Society treats women who use substances as less than, and this feeds into how they feel themselves. Women are under-represented within treatment services and policymakers can sometimes miss the clues and not ask the right questions. There needs to be gender-specific services that are trauma-responsive. They need to be not just trauma-informed but to actually respond to the trauma that women experience. We need to create supports that are tailored to the complex intersectional needs of women, instead of them being an add-on to services that are made for and predominantly used by men. Women's health and societal needs are different from men's, so they require a gendered lens and more funding for services that also provide childcare.

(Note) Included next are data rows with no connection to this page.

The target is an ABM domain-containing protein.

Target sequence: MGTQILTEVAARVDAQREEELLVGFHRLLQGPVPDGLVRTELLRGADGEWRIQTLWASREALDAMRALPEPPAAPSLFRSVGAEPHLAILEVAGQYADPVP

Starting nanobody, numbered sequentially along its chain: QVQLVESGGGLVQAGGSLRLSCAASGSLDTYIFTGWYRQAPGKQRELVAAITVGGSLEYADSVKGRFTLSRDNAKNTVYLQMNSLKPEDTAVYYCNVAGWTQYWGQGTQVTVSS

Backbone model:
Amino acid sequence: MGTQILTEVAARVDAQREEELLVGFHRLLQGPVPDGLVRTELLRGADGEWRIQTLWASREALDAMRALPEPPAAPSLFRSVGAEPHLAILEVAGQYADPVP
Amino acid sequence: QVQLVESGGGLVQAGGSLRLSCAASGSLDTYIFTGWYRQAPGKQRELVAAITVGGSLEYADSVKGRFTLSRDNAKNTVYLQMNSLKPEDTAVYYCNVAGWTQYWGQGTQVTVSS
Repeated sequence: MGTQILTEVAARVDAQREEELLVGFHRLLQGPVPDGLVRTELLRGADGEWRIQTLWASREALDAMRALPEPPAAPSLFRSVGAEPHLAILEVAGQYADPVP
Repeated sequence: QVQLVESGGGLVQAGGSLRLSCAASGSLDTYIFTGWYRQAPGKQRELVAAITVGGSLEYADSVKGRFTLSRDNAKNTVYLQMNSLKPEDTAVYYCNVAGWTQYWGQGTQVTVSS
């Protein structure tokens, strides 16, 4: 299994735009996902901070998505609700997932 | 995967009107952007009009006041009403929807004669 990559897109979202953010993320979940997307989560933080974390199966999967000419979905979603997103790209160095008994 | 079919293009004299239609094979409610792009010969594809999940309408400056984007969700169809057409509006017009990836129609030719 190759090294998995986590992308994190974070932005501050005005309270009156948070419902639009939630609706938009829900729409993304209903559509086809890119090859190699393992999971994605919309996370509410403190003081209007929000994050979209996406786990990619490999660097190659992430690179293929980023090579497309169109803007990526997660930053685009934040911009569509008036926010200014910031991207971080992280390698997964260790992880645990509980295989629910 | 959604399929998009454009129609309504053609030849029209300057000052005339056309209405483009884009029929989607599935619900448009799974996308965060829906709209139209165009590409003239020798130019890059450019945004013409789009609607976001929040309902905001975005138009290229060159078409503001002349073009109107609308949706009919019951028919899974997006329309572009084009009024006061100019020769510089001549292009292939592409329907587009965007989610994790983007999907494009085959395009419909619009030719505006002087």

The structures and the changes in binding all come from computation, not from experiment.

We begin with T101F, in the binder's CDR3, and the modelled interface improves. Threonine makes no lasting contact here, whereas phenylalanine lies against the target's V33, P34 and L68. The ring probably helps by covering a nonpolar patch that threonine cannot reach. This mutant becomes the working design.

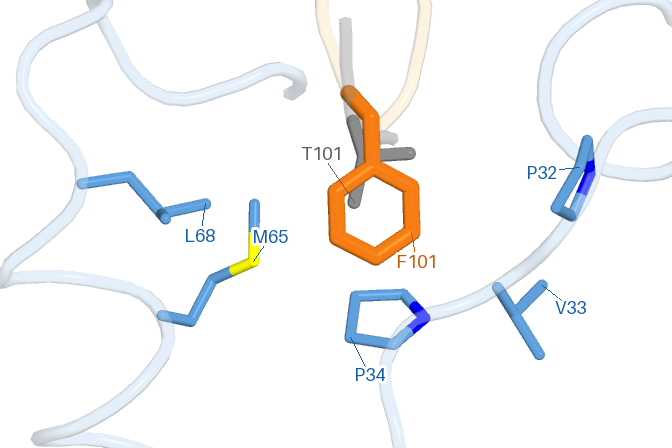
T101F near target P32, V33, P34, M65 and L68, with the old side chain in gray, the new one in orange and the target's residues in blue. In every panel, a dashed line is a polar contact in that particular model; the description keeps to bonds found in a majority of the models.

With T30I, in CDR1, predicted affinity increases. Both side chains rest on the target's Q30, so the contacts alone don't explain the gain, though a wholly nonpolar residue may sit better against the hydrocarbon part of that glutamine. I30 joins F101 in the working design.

I will also highlight that I read something the other day about 1,100 new prison places. There need to be alternatives to prison, specifically when we talk about women. The issues women have do not get fixed in prison. I firmly agree that nobody should be in prison for petty crimes anyway, but when it comes to women, we have to look at the damage that does to a family as a whole rather than just putting women in prison. That should always be a final alternative, with every other avenue having been explored first. I thank the committee.